*Exercise brief*
Count the lines in the entries below that include the word "measurement". Give nothing but the number.

*Supplied entries*
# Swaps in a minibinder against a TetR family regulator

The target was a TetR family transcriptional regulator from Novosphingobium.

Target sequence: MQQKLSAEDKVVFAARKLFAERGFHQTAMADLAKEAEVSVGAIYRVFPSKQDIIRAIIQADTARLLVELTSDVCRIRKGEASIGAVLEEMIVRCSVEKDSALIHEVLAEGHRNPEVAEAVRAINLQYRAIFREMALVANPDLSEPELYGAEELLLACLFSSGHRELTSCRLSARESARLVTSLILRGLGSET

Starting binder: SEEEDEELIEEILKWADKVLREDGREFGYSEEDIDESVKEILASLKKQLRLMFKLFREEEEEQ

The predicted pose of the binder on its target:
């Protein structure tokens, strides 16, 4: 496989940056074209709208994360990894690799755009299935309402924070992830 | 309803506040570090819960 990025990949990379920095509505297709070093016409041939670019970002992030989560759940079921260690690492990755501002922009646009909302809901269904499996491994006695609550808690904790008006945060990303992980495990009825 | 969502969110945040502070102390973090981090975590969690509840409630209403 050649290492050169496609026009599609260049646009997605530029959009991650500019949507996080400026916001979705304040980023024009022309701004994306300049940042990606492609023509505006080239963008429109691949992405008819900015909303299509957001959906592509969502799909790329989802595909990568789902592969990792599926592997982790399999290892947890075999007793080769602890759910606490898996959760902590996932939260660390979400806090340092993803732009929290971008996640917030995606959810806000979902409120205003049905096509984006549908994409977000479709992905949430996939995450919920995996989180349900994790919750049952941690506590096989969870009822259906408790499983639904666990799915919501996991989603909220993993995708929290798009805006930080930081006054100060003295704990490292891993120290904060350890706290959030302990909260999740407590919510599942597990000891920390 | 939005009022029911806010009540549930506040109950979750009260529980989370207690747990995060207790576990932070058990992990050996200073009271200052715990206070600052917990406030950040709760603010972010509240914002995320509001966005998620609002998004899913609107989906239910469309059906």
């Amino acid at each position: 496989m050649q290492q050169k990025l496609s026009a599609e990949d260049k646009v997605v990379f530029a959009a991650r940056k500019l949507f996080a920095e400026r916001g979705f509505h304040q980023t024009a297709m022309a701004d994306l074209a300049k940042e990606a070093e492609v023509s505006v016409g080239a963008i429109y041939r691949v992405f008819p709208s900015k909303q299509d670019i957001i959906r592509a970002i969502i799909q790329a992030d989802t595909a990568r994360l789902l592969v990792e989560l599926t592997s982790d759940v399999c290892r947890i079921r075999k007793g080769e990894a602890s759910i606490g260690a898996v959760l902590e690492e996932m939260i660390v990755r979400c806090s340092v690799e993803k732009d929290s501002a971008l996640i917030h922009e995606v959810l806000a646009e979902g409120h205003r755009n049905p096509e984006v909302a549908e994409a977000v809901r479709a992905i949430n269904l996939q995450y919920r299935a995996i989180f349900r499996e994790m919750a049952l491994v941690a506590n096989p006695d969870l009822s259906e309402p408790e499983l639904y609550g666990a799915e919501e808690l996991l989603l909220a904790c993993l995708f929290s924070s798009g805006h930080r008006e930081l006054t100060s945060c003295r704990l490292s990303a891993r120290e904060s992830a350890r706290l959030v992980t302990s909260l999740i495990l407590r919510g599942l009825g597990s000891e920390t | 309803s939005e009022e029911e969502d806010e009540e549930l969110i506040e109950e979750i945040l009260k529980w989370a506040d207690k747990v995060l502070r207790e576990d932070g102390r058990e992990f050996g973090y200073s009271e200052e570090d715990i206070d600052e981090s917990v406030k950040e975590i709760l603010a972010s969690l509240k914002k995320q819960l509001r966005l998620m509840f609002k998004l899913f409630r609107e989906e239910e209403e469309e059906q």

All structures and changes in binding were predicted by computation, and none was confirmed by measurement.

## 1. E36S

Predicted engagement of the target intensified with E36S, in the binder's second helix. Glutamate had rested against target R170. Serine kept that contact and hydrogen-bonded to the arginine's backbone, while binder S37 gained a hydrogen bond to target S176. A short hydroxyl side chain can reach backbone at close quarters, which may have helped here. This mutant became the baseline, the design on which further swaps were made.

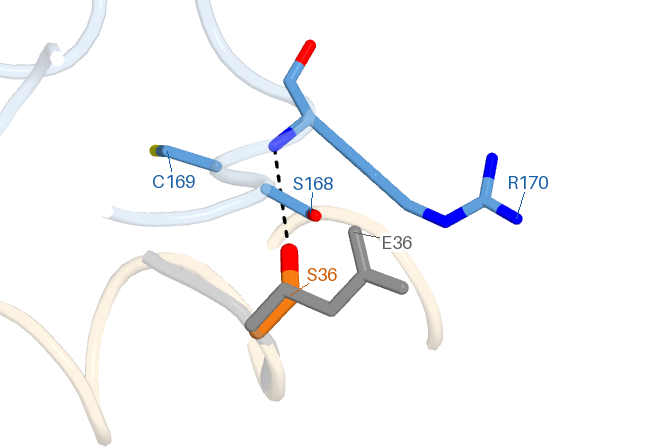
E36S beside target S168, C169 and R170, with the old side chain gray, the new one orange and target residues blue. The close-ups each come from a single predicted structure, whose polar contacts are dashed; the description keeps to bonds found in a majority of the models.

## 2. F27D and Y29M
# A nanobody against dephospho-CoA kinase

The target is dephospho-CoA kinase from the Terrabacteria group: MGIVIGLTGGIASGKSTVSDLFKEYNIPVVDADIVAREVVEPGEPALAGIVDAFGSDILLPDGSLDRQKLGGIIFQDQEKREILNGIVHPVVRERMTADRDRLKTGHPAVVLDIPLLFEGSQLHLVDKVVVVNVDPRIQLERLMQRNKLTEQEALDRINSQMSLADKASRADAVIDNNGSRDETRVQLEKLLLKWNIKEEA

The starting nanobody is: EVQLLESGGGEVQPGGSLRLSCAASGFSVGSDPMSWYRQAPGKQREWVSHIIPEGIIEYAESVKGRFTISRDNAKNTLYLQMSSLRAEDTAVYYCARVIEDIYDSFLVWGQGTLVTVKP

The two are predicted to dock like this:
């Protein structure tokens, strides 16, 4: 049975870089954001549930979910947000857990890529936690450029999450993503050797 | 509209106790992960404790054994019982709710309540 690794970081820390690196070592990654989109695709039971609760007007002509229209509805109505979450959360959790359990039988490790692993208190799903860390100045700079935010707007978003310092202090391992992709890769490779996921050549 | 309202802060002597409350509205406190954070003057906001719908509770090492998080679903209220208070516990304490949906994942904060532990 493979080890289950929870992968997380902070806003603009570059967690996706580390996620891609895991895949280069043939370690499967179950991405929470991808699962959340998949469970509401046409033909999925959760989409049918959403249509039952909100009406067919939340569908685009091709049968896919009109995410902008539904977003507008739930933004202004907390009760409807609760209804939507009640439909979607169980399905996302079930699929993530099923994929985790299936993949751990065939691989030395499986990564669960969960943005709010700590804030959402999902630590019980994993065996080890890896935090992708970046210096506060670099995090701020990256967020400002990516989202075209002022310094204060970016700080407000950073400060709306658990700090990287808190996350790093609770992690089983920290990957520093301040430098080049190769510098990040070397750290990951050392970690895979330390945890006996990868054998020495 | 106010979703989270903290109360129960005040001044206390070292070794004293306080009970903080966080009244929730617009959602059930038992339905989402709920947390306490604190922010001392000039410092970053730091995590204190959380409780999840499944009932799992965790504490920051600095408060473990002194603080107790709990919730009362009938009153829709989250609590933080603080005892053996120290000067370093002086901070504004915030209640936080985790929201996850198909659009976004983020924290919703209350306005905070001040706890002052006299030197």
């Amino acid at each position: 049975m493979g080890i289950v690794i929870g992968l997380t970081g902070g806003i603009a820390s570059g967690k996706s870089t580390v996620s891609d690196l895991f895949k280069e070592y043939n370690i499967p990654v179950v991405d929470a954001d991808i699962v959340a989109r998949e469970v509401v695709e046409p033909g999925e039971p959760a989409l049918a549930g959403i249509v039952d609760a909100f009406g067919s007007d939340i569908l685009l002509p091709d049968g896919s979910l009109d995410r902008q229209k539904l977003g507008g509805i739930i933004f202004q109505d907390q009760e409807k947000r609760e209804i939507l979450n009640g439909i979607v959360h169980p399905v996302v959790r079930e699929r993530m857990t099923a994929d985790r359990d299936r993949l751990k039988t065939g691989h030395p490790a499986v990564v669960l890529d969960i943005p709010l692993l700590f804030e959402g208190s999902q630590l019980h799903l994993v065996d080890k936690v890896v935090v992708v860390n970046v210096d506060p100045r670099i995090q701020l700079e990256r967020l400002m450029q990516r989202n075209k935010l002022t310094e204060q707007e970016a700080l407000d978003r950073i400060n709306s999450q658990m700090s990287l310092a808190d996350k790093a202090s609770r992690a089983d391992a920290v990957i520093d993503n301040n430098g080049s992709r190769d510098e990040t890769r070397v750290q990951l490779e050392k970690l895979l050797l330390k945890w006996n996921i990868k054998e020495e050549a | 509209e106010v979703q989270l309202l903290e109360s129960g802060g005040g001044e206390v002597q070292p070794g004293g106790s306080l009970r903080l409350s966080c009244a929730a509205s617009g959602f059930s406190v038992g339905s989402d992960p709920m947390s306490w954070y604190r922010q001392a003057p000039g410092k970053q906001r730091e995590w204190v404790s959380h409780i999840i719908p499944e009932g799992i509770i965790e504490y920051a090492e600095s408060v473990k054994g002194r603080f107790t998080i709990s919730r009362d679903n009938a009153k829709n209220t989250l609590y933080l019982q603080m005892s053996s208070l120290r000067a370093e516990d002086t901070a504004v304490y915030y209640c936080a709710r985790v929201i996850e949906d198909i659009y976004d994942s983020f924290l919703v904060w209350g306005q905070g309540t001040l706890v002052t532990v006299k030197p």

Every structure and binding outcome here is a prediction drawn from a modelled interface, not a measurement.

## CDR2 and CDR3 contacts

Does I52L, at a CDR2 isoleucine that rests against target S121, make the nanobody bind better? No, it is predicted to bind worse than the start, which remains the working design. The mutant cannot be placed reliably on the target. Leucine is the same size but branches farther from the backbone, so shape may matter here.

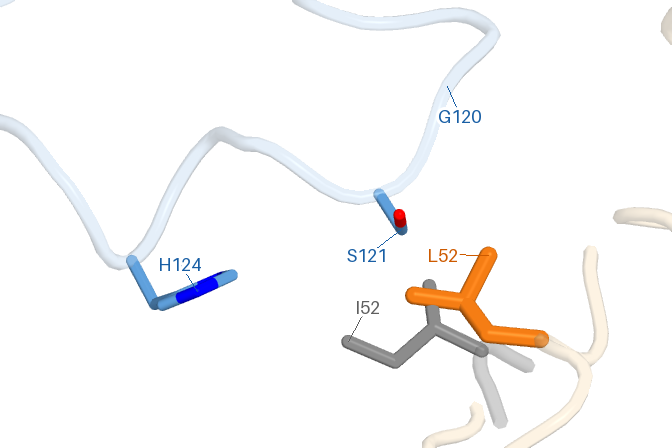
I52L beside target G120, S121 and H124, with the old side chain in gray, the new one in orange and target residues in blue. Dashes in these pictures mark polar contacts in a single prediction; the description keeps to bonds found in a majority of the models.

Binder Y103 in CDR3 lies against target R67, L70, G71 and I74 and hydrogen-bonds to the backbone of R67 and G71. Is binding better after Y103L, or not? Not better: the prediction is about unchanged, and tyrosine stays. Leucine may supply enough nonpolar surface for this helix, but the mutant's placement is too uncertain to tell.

*Answer for the task*
2